It sounds like you are under very good care and another member just gave you a whole list of possible medications for your psychiatrist to try, but for the short term, if higher dose of klonopin works for you, then that is what you might want to take for the short term until some of the anxiety settles down.
I am bipolar 1 rapid cycler and have been hospitalized, I am sorry you have been sick, I know it is a rough road back.
I would have to ask before adding another drug to stop a symptom you have not ever had before what drug you are currently taking that may be causing that symptom... I had a similar problem coming out of the hospital and the thing you have to be careful with is Loranzapam and Xanax as well as Valaum are neurvous system depressant.... not bad if you you are manic, but can be TERRIBLE if you have been depressed! They can send you spiriling back down into depression, beware!
Sometimes if your dosage is too high on a med it can cause anxiety, even the best psyc just seem to want to add meds instead of take you off or lower a dosage, it seems safer when you are soooo ill and in the hospital, I understand.
I don't mean to sound old school here but Lithium is my hero! once I was put on Lithium my world leveled and all other meds faded away!
Good luck to you, stay safe.
You have alot of choices by the way, I took the liberty of looking them up for you.... if you ever have questions about your meds, a good pharmacist is a great person to know! Usually they don't mind answering questions if they are not too busy.
The least invasive the better when it comes to meds in my opinion... and the fewer the better! :)
good luck, i hope this helps, I understand how difficult all this can be.
Thanks for your message, I know how hard it is to be a rapid cycler, I feel for you, I have been there... by myself... I fought my way by myself to have a normal life.
I looked up the meds you are on or should I say the one I didn't know Geodon, the rest I have been on. I will copy and paste what I found so you can read for yourself but let me say that for me it was being on too high a dosage of Zyprexa that gave me anxiety. Once I was off that drug, I was just fine. Zyprexa is an anit psycotic...

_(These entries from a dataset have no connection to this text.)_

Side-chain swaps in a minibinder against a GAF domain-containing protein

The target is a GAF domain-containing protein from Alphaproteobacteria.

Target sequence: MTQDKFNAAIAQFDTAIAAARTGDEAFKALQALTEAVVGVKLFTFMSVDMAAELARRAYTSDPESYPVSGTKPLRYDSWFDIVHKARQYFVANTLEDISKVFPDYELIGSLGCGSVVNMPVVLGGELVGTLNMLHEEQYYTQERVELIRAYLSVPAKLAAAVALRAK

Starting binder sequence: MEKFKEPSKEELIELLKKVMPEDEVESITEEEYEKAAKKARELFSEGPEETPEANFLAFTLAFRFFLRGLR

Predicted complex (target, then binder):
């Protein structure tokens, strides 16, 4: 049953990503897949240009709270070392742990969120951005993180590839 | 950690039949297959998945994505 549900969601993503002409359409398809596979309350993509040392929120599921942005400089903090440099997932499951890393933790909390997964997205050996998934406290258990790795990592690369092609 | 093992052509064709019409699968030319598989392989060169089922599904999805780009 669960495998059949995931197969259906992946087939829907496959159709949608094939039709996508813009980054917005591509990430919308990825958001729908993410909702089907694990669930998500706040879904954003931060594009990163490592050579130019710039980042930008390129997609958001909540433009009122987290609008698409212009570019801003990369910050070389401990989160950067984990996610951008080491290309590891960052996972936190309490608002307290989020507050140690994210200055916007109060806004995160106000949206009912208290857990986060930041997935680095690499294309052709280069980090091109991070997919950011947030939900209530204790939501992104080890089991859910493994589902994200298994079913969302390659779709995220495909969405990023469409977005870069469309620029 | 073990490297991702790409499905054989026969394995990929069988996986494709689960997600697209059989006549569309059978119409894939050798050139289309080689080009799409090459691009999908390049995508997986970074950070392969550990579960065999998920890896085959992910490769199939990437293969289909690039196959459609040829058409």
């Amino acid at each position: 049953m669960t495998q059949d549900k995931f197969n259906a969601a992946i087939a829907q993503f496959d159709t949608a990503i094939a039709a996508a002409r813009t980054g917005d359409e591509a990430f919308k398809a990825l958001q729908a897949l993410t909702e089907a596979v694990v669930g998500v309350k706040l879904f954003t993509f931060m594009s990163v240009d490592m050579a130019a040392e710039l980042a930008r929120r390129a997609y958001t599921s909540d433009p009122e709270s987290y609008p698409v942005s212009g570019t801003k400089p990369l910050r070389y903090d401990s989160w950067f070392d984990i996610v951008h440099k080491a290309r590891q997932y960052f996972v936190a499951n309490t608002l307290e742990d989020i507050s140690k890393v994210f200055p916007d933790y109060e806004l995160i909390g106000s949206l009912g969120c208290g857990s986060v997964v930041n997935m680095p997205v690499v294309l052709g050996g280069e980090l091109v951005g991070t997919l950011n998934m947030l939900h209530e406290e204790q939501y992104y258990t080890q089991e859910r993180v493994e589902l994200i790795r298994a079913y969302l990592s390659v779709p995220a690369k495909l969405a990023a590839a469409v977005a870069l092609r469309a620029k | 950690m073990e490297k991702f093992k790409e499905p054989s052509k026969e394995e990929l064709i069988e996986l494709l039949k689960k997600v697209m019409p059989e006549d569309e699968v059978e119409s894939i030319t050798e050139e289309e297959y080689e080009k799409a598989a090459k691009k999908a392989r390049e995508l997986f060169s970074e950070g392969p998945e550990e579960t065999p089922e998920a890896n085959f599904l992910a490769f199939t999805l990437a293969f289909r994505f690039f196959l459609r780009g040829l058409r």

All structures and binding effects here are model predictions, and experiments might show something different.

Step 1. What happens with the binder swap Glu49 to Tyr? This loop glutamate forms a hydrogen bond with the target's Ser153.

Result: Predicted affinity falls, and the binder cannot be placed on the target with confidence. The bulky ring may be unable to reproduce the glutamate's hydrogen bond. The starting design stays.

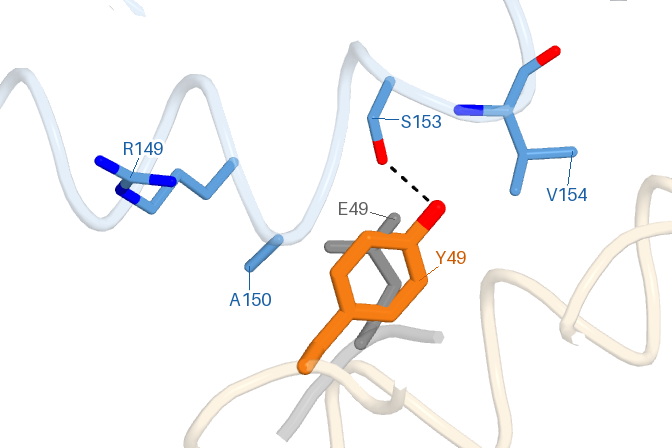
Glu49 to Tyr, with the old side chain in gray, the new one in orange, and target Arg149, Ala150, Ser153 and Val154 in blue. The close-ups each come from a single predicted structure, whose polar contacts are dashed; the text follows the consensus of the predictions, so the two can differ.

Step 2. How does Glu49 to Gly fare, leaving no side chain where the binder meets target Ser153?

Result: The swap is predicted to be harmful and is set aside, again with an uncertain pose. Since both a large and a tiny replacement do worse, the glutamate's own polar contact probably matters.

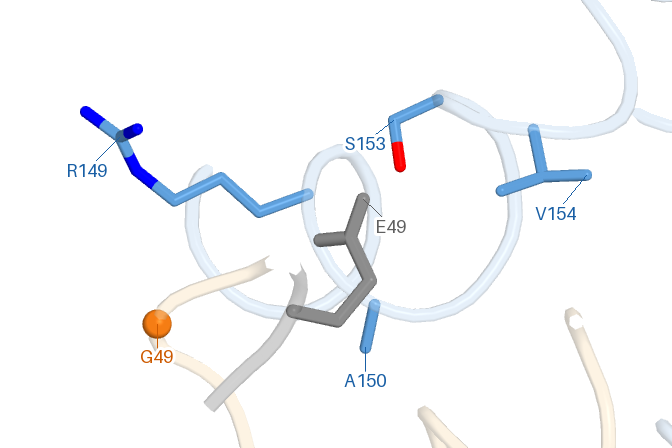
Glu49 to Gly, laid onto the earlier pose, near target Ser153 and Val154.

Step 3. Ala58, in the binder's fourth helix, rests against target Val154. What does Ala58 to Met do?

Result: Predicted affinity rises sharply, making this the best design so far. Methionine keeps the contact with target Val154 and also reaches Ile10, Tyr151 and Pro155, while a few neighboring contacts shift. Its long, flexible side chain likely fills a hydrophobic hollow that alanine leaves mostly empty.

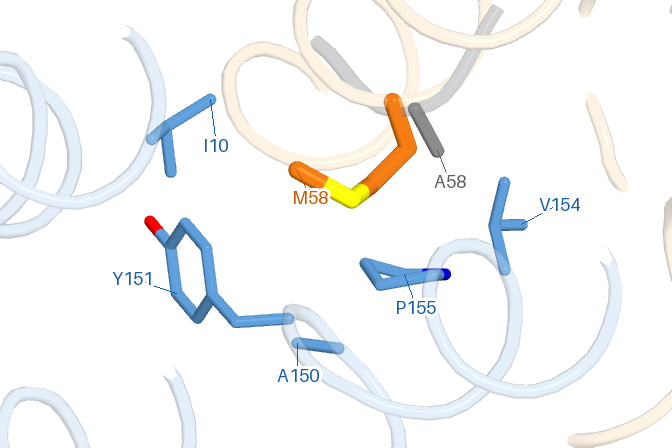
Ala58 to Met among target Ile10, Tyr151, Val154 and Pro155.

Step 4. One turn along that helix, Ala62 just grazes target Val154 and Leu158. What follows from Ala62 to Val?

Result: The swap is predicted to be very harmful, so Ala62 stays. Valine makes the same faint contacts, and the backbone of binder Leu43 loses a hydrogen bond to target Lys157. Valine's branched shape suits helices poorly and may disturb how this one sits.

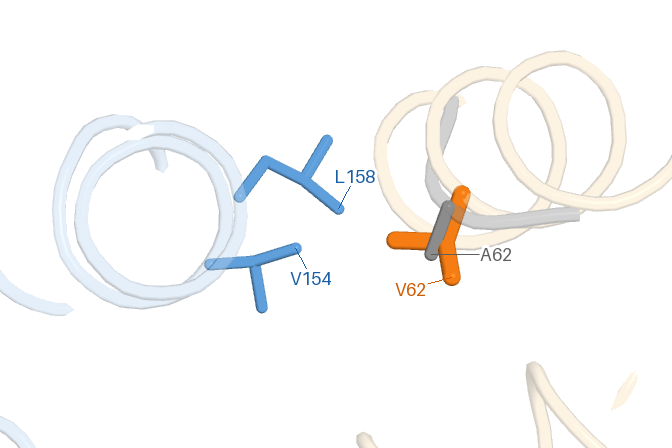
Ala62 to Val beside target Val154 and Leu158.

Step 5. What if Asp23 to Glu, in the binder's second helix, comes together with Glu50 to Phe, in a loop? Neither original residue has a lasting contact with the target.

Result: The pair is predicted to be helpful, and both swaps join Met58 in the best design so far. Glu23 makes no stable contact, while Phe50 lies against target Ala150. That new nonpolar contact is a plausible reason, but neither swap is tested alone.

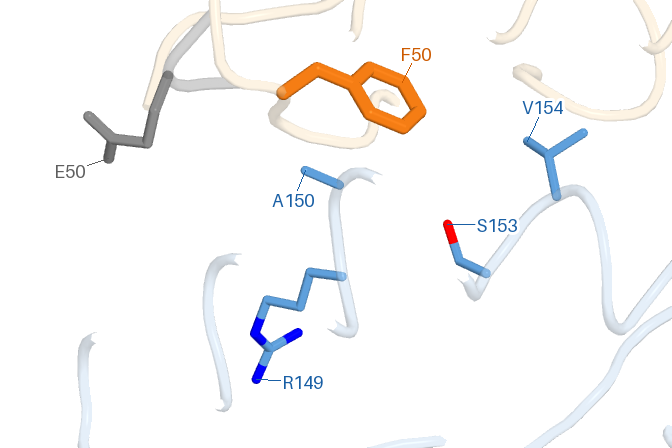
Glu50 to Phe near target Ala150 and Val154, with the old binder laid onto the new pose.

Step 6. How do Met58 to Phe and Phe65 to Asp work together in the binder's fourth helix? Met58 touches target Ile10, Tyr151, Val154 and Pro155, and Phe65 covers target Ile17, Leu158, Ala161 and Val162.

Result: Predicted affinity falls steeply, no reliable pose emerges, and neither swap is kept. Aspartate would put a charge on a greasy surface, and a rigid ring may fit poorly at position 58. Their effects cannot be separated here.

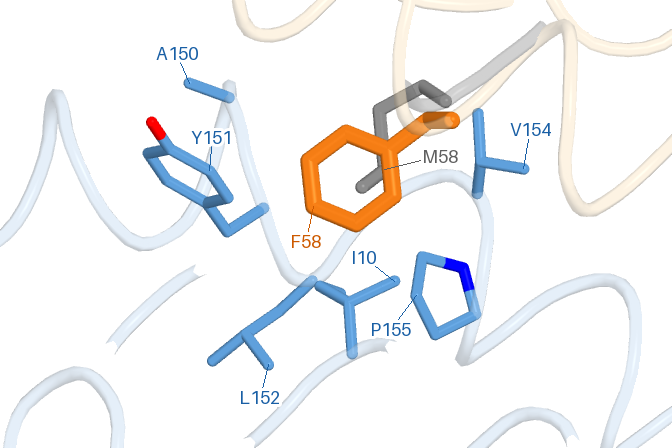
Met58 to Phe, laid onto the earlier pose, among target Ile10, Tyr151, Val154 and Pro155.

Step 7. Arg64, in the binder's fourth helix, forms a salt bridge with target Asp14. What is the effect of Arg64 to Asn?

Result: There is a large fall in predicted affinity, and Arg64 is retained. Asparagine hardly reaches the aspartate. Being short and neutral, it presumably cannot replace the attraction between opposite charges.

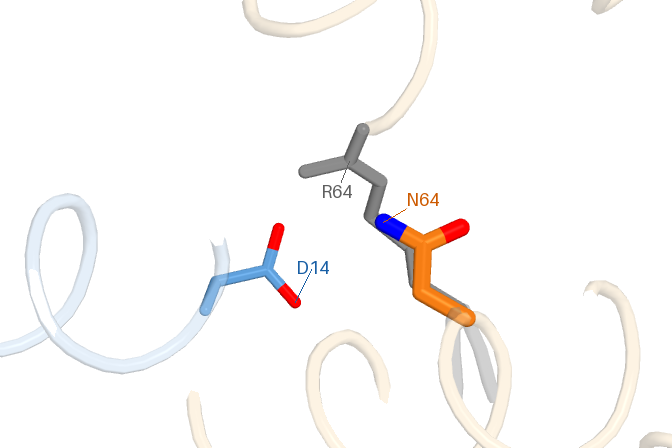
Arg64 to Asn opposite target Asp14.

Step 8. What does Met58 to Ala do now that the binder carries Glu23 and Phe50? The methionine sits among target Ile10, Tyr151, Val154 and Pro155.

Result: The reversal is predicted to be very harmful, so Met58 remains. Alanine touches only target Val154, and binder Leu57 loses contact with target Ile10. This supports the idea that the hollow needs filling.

I no longer use Zyprexa, but use Seroquel when I get ill but as soon as I am better I discontinue. I encourage you to look up your meds and be proactive with your healthcare. There is no proof that staying on that anti psycotic long term is of any benefit to you.
Geodon - The effectiveness of ziprasidone for longer-term use and for prophylactic use in mania has not been systematically evaluated in controlled clinical trials. Therefore, physicians who elect to use ziprasidone for extended periods should periodically re-evaluate the long-term risks and benefits of the drug for the individual patient (see DOSAGE AND ADMINISTRATION).
Bipolar Mania Initial Treatment
Oral ziprasidone should be administered at an initial daily dose of 40 mg BID with food. The dose should then be increased to 60 mg or 80 mg BID on the second day of treatment and subsequently adjusted on the basis of toleration and efficacy within the range 40-80 mg BID. In the flexible-dose clinical trials, the mean daily dose administered was approximately 120 mg (see CLINICAL PHARMACOLOGY).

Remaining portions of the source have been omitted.